Studio album by Billy Squier
- Released: July 23, 1982
- Genre: Hard rock
- Length: 41:20
- Label: Capitol
- Producers: Mack & Billy Squier

Billy Squier chronology
| Don't Say No (1981) | Emotions in Motion (1982) | Signs of Life (1984) |

Singles from Emotions in Motion
- "Emotions in Motion" Released: July 1982; "Everybody Wants You" Released: September 14, 1982; "Learn How to Live" Released: 1982; "Keep Me Satisfied" Released: 1982; "She's a Runner" Released: January 1983;

= Emotions in Motion =

Emotions in Motion is the third studio album by American rock musician Billy Squier.
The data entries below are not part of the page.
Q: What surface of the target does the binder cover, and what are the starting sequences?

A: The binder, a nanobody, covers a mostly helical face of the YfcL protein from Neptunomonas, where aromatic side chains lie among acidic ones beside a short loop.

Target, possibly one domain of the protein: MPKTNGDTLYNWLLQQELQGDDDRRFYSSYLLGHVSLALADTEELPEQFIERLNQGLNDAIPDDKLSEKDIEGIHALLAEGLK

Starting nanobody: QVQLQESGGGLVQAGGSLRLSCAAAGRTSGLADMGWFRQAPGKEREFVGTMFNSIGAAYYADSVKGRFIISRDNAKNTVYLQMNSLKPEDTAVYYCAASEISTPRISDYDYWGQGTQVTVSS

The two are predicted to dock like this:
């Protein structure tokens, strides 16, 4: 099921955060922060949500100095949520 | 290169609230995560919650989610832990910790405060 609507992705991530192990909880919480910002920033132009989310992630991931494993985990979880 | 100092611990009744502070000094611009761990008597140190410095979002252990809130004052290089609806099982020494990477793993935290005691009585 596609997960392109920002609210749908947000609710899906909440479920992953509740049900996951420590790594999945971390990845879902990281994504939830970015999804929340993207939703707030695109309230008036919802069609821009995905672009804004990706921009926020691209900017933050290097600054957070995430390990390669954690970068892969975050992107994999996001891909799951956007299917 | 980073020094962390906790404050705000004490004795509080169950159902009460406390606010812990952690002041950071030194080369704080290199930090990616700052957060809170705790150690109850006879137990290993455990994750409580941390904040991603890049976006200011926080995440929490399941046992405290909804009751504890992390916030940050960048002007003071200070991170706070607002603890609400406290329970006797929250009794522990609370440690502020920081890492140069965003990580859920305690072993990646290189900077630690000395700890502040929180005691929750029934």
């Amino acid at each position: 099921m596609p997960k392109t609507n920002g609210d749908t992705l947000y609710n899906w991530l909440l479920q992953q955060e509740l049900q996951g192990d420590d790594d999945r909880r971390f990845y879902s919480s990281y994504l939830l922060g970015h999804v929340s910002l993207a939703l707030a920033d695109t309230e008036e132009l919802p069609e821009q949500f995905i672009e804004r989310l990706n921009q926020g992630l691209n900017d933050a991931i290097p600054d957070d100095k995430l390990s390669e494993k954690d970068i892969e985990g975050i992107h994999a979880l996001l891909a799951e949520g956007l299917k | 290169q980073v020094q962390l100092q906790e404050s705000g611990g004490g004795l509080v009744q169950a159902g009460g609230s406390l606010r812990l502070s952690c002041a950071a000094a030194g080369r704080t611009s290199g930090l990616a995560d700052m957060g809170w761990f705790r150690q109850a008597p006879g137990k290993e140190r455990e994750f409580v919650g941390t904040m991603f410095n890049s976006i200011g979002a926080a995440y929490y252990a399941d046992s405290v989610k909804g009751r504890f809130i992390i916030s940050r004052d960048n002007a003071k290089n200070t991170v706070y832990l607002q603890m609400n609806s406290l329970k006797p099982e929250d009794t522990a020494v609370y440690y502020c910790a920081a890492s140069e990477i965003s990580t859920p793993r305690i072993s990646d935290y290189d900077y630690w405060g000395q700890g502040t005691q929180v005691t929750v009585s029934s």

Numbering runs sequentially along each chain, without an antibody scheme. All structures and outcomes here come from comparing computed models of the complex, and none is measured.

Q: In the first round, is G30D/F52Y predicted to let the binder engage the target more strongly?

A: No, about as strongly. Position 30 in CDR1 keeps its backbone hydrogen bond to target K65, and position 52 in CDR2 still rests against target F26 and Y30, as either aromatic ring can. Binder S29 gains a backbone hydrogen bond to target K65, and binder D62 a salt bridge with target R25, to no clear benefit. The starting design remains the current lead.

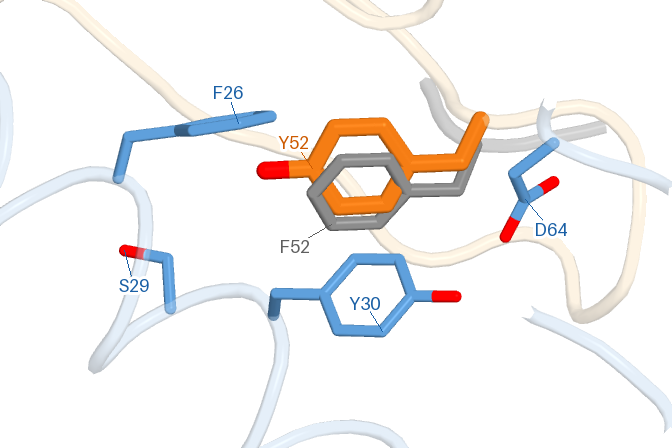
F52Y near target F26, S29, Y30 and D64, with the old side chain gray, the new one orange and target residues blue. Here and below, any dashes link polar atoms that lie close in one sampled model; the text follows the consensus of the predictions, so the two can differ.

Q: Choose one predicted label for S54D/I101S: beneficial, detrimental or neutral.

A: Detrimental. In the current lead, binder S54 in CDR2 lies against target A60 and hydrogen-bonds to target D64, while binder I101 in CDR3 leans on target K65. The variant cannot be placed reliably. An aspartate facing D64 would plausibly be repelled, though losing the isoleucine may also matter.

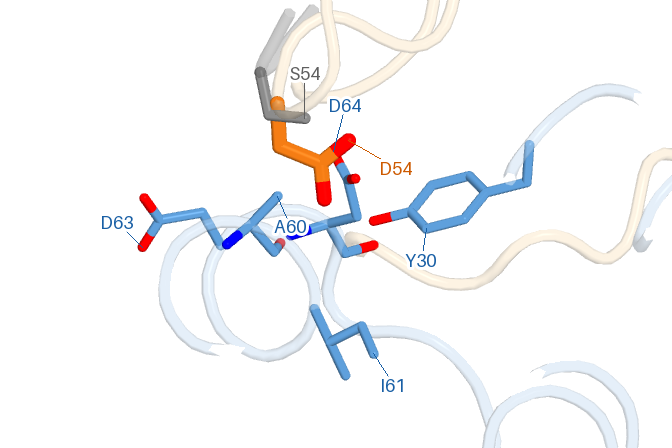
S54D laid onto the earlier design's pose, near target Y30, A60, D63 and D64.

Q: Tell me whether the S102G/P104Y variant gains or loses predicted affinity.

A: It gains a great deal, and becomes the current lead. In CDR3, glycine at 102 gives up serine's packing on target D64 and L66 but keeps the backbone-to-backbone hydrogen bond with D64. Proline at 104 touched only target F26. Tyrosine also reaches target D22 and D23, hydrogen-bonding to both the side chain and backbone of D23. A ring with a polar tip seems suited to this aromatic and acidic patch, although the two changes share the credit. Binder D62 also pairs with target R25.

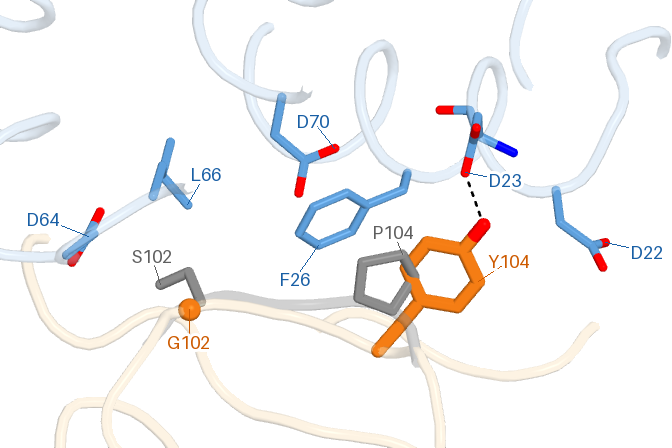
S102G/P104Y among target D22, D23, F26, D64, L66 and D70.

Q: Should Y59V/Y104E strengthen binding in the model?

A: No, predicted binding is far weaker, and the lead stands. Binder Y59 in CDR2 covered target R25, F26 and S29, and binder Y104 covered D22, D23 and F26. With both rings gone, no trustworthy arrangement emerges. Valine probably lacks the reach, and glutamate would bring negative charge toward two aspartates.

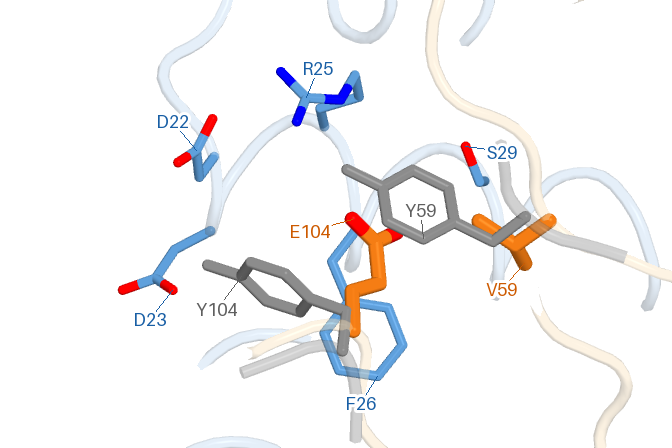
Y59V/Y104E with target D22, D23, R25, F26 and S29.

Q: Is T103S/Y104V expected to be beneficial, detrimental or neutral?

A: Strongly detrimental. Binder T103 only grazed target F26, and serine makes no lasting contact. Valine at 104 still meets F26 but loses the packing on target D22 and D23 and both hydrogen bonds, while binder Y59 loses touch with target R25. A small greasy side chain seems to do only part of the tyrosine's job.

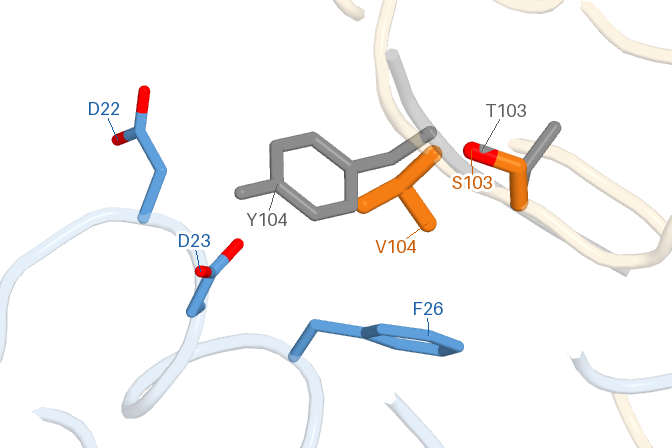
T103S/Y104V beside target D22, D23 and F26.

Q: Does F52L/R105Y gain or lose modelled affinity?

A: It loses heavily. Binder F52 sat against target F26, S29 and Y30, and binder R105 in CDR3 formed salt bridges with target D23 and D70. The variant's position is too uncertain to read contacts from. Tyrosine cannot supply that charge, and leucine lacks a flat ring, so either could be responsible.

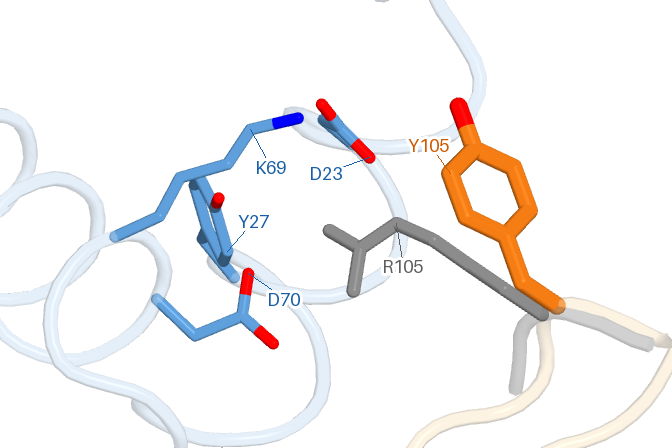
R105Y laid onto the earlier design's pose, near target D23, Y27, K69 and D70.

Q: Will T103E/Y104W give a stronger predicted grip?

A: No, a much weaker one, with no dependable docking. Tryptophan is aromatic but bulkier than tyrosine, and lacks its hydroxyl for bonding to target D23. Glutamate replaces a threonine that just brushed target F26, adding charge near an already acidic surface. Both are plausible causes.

It was released on July 23, 1982, and was Squier's second consecutive Top Five disc on the Billboard album chart. It contains the hit song "Everybody Wants You", which peaked at #32 on the Billboard Hot 100, and stayed at #1 on the Mainstream Rock Tracks chart for 6 weeks.

Other notably successful hits from the album included the singles "Emotions in Motion" and "She's a Runner". Some album cuts such as "Keep Me Satisfied" and especially "Learn How to Live" also received strong radio play and were issued as singles in some countries.
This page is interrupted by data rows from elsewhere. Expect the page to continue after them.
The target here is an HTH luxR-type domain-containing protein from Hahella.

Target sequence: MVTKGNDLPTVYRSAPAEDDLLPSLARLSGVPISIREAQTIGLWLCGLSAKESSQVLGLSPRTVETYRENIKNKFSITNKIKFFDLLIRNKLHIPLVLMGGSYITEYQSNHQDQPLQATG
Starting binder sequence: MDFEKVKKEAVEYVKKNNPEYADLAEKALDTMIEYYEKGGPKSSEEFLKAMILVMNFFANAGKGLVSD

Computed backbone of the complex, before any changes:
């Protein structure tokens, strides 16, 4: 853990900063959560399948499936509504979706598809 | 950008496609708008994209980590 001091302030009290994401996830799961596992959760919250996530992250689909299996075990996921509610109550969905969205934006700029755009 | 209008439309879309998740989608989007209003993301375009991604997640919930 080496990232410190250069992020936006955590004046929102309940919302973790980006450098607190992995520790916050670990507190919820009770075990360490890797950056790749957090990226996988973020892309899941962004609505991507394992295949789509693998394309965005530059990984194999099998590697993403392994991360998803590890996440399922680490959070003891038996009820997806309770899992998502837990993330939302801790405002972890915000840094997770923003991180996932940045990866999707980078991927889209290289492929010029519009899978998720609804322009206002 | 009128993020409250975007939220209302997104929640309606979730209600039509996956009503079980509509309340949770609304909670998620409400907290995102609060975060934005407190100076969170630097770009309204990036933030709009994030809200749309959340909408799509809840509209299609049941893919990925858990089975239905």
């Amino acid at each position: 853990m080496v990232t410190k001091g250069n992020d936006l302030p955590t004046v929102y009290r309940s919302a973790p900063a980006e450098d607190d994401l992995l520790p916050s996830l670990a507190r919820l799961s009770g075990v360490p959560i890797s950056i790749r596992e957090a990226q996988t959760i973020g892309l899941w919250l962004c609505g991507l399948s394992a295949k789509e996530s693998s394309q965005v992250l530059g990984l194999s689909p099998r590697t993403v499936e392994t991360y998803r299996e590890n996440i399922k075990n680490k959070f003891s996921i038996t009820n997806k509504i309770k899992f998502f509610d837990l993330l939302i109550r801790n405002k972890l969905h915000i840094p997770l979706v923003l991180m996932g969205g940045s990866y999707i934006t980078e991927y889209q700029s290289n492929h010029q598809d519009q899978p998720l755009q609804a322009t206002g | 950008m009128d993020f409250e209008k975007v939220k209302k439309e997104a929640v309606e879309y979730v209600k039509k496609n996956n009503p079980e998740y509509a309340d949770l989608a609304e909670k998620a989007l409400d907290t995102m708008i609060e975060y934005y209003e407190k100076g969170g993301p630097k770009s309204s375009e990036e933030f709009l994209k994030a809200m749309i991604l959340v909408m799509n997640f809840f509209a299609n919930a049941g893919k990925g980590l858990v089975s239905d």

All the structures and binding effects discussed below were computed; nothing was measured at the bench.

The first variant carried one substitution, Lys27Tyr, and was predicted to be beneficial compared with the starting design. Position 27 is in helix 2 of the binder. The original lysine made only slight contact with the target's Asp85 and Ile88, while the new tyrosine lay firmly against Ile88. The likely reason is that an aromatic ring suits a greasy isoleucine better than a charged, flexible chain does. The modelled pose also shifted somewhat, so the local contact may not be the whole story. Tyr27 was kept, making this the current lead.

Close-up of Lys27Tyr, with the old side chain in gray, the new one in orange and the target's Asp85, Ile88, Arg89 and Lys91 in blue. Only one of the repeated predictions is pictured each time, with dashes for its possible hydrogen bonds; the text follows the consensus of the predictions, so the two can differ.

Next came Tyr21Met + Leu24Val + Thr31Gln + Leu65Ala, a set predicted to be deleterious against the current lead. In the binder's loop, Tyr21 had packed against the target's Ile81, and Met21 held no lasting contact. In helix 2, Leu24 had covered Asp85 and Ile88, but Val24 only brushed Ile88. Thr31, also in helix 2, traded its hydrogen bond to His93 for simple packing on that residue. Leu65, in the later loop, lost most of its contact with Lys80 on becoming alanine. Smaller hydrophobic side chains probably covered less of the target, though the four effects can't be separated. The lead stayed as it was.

Emotions in Motion is one of Billy Squier's most popular albums, certified Gold in September 1982 and Platinum a month later. Though multi-platinum awards were not certified prior to late 1984, the album received a double platinum award in 1991. Emotions in Motion is also Billy's second best selling album, after the previous year's triple platinum Don't Say No.
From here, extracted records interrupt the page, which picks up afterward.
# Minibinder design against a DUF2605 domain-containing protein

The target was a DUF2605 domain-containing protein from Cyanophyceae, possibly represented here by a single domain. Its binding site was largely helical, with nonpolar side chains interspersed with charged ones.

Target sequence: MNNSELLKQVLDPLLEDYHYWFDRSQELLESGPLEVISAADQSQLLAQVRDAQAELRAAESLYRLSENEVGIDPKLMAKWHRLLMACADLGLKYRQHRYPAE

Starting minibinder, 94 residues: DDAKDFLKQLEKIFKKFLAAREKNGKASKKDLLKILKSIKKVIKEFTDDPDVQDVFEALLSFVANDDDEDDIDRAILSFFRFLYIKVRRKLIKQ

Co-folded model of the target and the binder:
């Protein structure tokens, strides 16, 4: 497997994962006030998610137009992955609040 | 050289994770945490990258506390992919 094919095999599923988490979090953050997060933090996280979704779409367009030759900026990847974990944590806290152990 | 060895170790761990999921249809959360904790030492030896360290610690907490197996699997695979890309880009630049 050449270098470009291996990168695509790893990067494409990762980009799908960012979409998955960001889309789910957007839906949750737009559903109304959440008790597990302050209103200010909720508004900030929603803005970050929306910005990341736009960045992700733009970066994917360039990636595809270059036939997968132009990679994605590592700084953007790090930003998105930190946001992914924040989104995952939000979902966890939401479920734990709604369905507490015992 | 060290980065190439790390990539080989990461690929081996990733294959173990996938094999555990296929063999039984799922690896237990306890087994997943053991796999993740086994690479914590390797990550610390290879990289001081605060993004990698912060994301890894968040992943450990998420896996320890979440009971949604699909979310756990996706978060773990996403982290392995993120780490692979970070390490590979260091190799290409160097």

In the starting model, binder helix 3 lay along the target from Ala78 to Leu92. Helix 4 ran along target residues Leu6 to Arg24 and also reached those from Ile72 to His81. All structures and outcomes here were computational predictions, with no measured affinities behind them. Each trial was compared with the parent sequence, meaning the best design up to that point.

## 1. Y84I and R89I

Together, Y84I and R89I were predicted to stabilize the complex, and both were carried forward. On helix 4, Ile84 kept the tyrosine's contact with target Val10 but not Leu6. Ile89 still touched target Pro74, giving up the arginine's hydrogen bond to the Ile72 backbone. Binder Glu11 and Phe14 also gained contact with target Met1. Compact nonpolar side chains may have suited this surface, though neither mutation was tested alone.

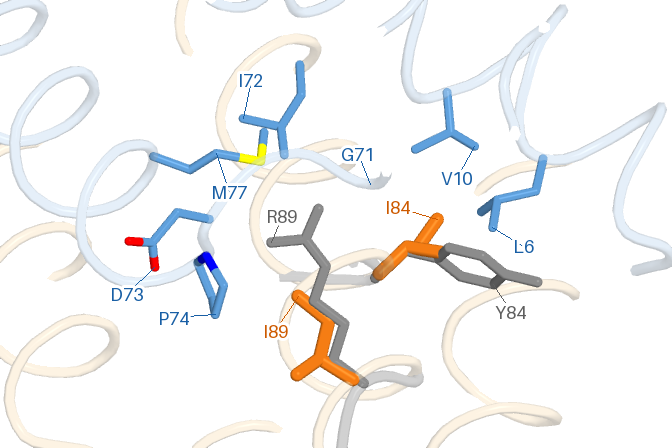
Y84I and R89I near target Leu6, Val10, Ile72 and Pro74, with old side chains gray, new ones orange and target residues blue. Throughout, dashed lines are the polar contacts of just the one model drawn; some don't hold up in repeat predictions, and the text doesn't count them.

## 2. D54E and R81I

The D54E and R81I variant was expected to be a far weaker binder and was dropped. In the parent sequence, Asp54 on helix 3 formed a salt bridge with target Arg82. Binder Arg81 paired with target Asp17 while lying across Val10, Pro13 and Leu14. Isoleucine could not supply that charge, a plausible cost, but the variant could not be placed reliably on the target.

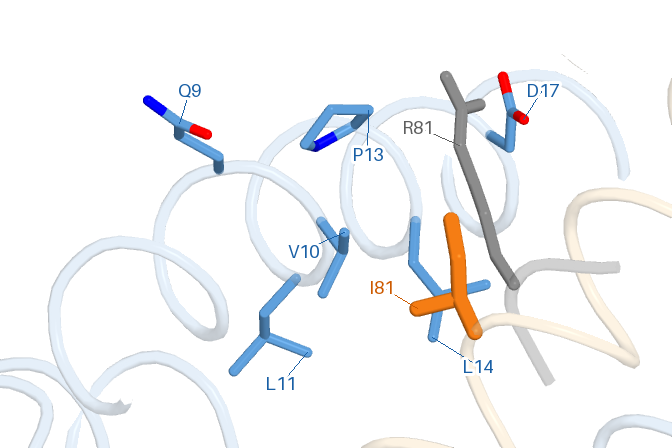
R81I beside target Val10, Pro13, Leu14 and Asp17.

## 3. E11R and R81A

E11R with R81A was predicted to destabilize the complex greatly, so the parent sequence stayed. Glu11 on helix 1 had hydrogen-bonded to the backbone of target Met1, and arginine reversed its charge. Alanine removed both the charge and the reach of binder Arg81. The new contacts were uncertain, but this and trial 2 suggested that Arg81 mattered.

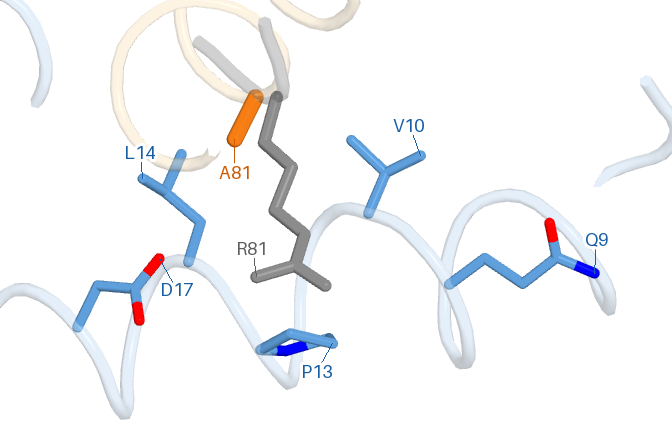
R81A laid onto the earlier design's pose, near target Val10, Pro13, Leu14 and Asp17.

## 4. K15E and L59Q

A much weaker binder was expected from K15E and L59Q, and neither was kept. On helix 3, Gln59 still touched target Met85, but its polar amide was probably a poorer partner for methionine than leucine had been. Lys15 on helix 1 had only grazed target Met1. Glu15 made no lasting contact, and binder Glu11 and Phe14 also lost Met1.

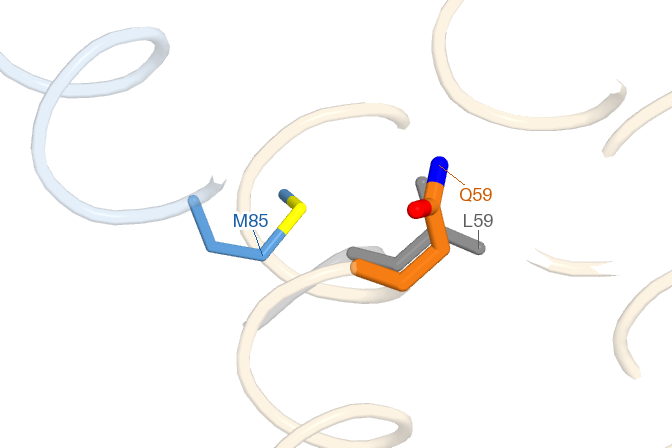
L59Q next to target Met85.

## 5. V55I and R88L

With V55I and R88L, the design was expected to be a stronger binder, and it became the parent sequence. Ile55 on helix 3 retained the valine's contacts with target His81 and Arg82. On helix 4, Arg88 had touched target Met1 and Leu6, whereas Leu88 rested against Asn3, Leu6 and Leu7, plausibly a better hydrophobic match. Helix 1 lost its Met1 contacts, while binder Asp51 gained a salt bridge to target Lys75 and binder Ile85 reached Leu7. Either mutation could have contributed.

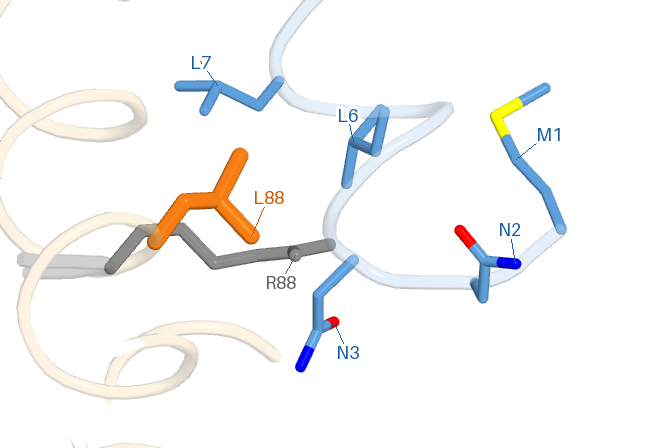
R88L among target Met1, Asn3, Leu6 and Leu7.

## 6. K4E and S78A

The cover art was created for Squier by Andy Warhol. It was also the first of three consecutive albums from Squier to feature a guest appearance from one or more members of Queen – lead singer Freddie Mercury and drummer Roger Taylor sing backing vocals on the title track. Like its predecessor, the album was produced by Squier with Reinhold Mack, also known for Queen's The Game.

Professional ratings
Review scores
| Source | Rating |
| Allmusic | Star |

== Track listing ==

| No. | Title | Length |
|---|---|---|
| 1. | "Everybody Wants You" | 3:47 |
| 2. | "Emotions in Motion" | 4:58 |
| 3. | "Learn How to Live" | 4:05 |
| 4. | "In Your Eyes" | 3:45 |
| 5. | "Keep Me Satisfied" | 3:42 |
| 6. | "It Keeps You Rockin'" | 4:06 |
| 7. | "One Good Woman" | 3:41 |
| 8. | "She's a Runner" | 4:02 |
| 9. | "Catch 22" | 5:04 |
| 10. | "Listen to the Heartbeat" | 4:25 |
| Total length: |  | 41:20 |

==Personnel==
- Billy Squier - lead vocals, guitars
- Kevin Osborn - guitars
- Jeff Golub - guitars
- Alan St. Jon - keyboards, synthesizers, backing vocals
- Doug Lubahn - bass, backing vocals
- Bobby Chouinard - drums
- Dino Solera - saxophones on 2, 7 and 9
- Freddie Mercury, Roger Taylor - backing vocals on "Emotions in Motion", "emotional" support

==Production==
- Billy Squier: producer, mixing
- Reinhold Mack: producer
- Gary Rindfuss: engineer, assistant engineer
- David Thoener: mixing
- Jim Ball: mixing assistant
- George Marino: mastering

==Charts==

| Chart (1982–83) | Peak position |
|---|---|
| Canada Top Albums/CDs (RPM) | 8 |
| US Billboard 200 | 5 |

==Certifications==

| Region | Certification | Certified units/sales |
| Canada (Music Canada) | Platinum | 100,000^{^} |
| United States (RIAA) | 2× Platinum | 2,000,000^{^} |
^{^} Shipments figures based on certification alone.